他這般用功,賈政那邊聽說了,愈發看賈珠鼻子不是鼻子,眼睛不是眼睛的。
賈政如今去衙門的時候少,更多的能看著賈珠。王氏心疼兒子,專門挑了幾個溫柔和順的丫頭去伺候。賈珠這個年紀,其實已經情竇初開,身體也漸漸到了發育成熟的階段,縱然王氏選的不是那等美貌非常的,畢竟,王氏也怕各種狐媚子勾引壞了兒子。可是,這個年紀的孩子,喜歡的就是那種溫柔大姐姐的款。加上他受了傷,躺在屋裡也是無聊,因此便常與身邊丫頭一起說笑玩鬨。

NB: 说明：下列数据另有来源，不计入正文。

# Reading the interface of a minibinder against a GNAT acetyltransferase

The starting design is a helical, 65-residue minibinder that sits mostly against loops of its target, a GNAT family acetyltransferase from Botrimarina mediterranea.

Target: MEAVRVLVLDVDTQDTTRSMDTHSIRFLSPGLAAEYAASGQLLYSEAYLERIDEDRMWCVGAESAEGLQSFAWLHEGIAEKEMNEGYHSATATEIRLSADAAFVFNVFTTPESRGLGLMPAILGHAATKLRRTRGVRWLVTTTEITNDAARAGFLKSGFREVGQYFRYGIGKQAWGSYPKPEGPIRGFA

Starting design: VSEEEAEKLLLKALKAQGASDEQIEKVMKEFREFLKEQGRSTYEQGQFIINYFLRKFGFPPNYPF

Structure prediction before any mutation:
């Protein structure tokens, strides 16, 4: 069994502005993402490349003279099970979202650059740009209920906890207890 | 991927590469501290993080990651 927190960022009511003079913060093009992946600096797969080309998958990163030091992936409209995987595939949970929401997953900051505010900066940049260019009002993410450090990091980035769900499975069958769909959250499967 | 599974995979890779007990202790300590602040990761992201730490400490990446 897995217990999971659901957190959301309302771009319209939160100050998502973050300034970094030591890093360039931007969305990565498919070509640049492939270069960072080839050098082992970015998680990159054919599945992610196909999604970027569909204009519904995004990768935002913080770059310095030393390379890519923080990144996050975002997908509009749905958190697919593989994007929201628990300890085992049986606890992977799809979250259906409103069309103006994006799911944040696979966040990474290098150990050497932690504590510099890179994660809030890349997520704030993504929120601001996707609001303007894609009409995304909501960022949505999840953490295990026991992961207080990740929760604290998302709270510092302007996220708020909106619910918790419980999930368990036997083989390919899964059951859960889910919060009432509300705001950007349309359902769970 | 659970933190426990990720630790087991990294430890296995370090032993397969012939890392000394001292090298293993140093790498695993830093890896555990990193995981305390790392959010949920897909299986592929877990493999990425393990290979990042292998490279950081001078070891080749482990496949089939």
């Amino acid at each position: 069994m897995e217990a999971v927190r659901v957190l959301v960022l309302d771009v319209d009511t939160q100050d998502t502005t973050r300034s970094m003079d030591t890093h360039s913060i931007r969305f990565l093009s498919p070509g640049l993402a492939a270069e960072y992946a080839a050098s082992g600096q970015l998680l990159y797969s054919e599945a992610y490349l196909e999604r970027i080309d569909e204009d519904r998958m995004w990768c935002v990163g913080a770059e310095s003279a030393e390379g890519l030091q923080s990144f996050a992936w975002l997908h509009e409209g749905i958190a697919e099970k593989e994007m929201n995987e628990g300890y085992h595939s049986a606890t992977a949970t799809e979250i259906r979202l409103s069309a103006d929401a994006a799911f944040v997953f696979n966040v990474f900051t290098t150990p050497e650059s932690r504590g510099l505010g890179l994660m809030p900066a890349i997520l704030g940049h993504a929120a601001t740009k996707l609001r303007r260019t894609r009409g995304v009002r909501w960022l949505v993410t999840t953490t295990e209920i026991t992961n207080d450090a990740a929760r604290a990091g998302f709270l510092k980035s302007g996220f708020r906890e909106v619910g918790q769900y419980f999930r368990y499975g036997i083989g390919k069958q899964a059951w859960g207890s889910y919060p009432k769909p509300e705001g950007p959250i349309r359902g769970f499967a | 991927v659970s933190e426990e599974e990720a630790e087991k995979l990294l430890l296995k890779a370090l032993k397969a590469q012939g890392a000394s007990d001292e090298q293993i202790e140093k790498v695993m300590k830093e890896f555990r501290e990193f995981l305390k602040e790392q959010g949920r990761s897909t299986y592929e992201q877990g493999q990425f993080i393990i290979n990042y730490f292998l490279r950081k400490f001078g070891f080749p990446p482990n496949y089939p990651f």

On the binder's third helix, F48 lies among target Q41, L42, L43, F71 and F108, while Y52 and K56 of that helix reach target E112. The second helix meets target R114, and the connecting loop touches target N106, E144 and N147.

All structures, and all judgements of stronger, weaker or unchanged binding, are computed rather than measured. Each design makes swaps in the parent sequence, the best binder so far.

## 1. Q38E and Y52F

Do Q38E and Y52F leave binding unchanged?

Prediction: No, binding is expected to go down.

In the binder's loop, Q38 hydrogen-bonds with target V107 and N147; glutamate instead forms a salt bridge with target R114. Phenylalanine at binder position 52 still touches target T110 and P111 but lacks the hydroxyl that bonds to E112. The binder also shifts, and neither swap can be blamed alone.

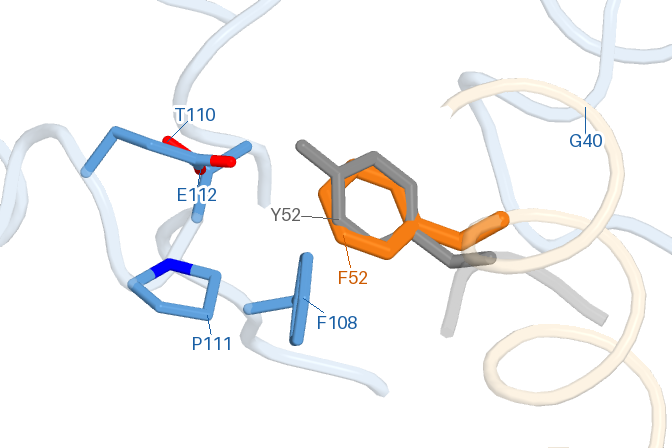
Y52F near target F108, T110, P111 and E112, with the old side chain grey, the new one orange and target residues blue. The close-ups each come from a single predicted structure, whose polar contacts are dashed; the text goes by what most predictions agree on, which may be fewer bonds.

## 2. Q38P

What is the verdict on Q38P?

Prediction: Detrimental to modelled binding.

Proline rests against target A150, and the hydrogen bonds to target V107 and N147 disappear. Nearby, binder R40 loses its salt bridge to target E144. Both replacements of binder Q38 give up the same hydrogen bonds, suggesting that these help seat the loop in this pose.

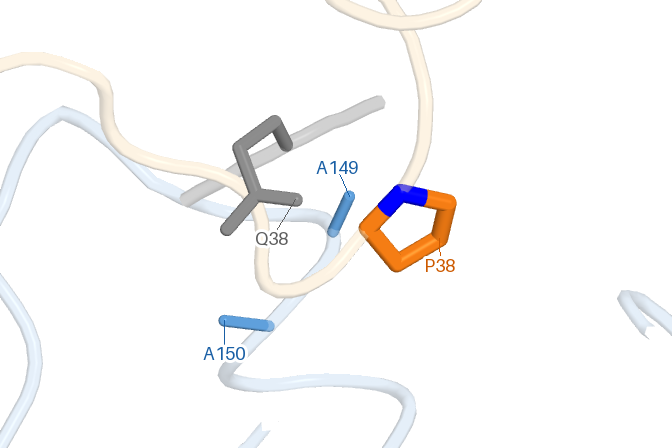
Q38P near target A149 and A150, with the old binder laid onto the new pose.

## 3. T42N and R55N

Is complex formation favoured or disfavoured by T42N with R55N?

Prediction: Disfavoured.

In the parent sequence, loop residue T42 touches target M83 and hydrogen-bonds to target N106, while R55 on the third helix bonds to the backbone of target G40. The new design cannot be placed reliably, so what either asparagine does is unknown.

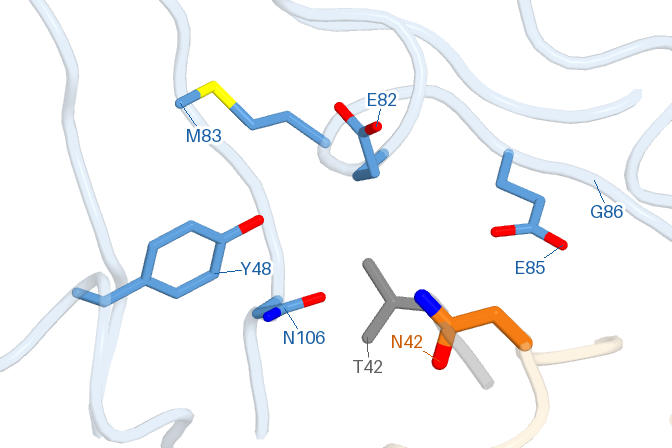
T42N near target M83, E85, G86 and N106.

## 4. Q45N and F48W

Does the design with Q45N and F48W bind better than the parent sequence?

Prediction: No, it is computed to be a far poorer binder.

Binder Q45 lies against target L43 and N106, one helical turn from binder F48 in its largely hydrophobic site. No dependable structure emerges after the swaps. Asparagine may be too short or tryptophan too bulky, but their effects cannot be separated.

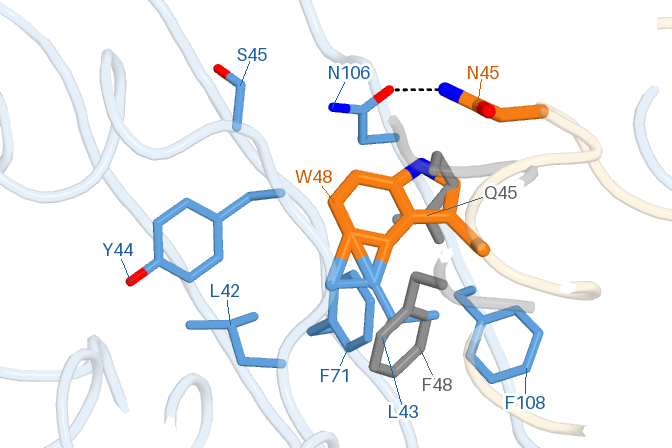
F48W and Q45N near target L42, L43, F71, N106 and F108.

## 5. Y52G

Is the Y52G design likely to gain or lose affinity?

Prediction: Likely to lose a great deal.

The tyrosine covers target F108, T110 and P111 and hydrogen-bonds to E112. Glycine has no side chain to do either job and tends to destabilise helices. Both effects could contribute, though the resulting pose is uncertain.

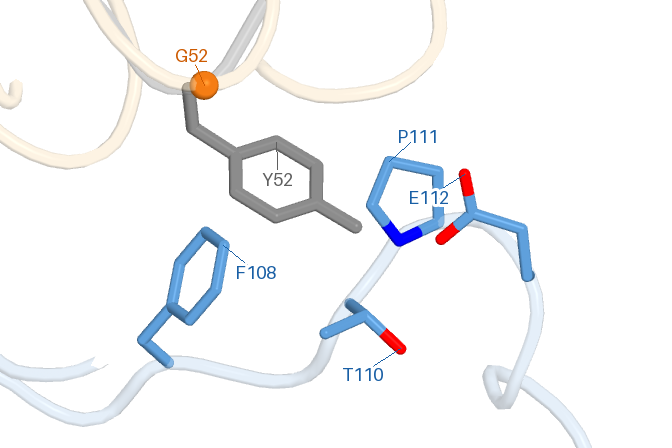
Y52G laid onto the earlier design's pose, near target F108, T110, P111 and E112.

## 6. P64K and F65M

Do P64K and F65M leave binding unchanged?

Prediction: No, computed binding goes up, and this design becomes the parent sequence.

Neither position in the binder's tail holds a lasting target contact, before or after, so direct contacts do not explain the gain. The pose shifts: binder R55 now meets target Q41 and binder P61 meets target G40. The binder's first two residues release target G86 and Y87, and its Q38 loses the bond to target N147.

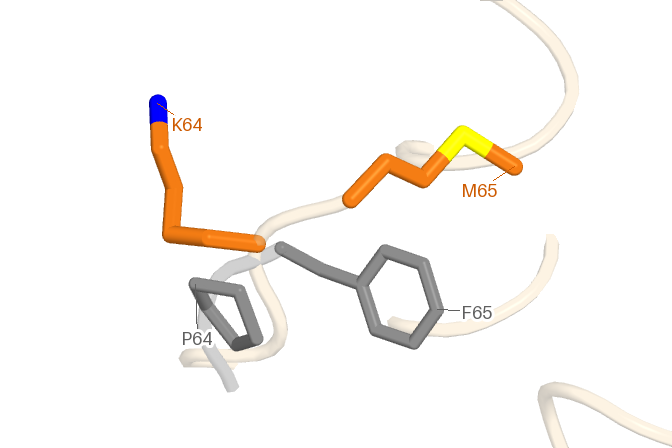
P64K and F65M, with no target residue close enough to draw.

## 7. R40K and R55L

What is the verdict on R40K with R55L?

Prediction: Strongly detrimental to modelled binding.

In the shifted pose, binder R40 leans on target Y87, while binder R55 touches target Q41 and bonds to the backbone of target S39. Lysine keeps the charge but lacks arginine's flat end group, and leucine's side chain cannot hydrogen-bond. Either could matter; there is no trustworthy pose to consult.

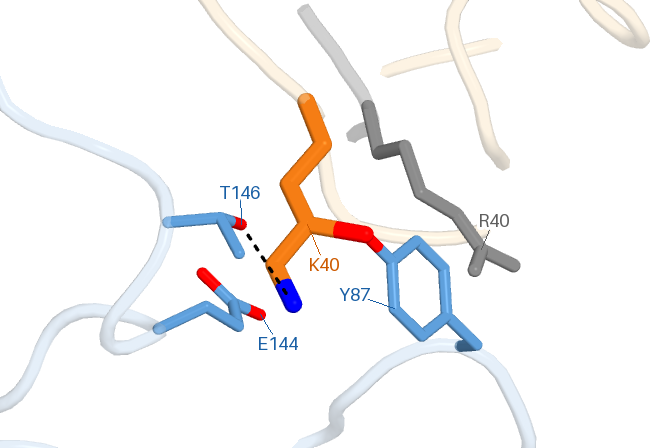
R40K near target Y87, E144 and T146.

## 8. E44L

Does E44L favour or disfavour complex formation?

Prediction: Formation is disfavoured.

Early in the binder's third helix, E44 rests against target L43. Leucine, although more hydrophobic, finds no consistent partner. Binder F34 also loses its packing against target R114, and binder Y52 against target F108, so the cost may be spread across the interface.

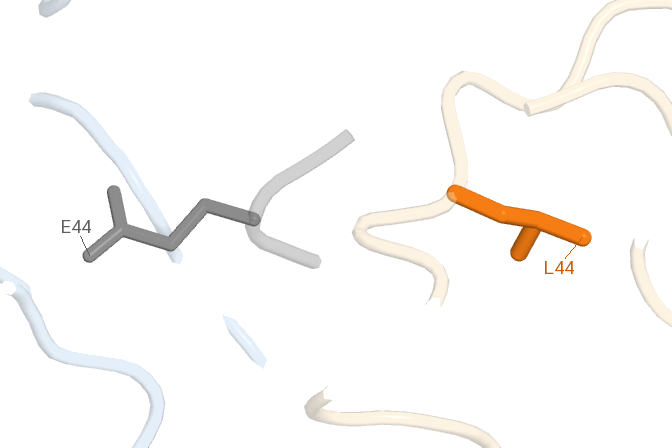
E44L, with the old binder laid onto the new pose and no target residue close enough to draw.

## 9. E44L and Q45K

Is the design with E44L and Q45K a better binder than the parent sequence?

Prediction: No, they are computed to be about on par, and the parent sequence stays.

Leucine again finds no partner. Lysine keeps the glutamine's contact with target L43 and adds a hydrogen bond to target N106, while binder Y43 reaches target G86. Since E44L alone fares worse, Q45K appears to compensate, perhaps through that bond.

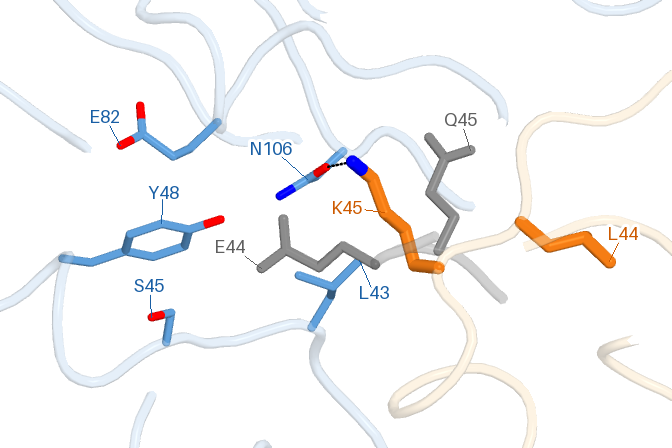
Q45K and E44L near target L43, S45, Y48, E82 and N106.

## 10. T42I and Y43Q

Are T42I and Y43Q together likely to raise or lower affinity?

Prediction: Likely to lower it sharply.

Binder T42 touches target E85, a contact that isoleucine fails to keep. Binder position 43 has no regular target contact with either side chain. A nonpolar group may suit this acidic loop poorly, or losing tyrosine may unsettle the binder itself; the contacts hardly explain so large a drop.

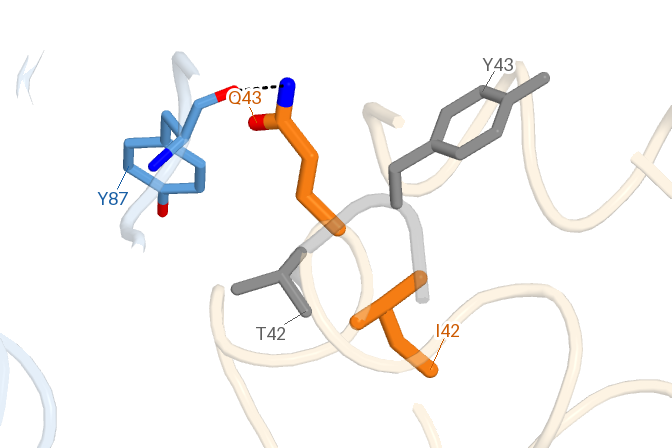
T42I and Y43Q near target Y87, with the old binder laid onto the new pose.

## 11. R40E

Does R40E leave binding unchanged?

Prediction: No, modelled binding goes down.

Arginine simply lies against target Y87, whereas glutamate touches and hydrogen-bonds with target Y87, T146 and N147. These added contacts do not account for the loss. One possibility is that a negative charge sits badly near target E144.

結果叫賈政瞧見了,隻氣得七竅生煙,他自覺自己也就是生得晚了兩年,自身才學能耐比賈赦強出十倍。結果輪到自個兒子身上,那就不行了。賈赦兩個兒子,小的暫且不說,雖說有幾分機靈勁,卻還看不出以後如何。大的那個,本身也聰明,又很是用功,賈政一向信奉的是勤能補拙,結果賈瑚不光勤奮,還一點也不拙。如此一來,自家兒子怎樣才能趕上賈瑚呢!
在賈政看來,賈珠就是斷了一條腿,又不妨礙讀書寫字,如今又不用他出門,連早晚請安都免了,就該趁著這段時間好好讀書才行。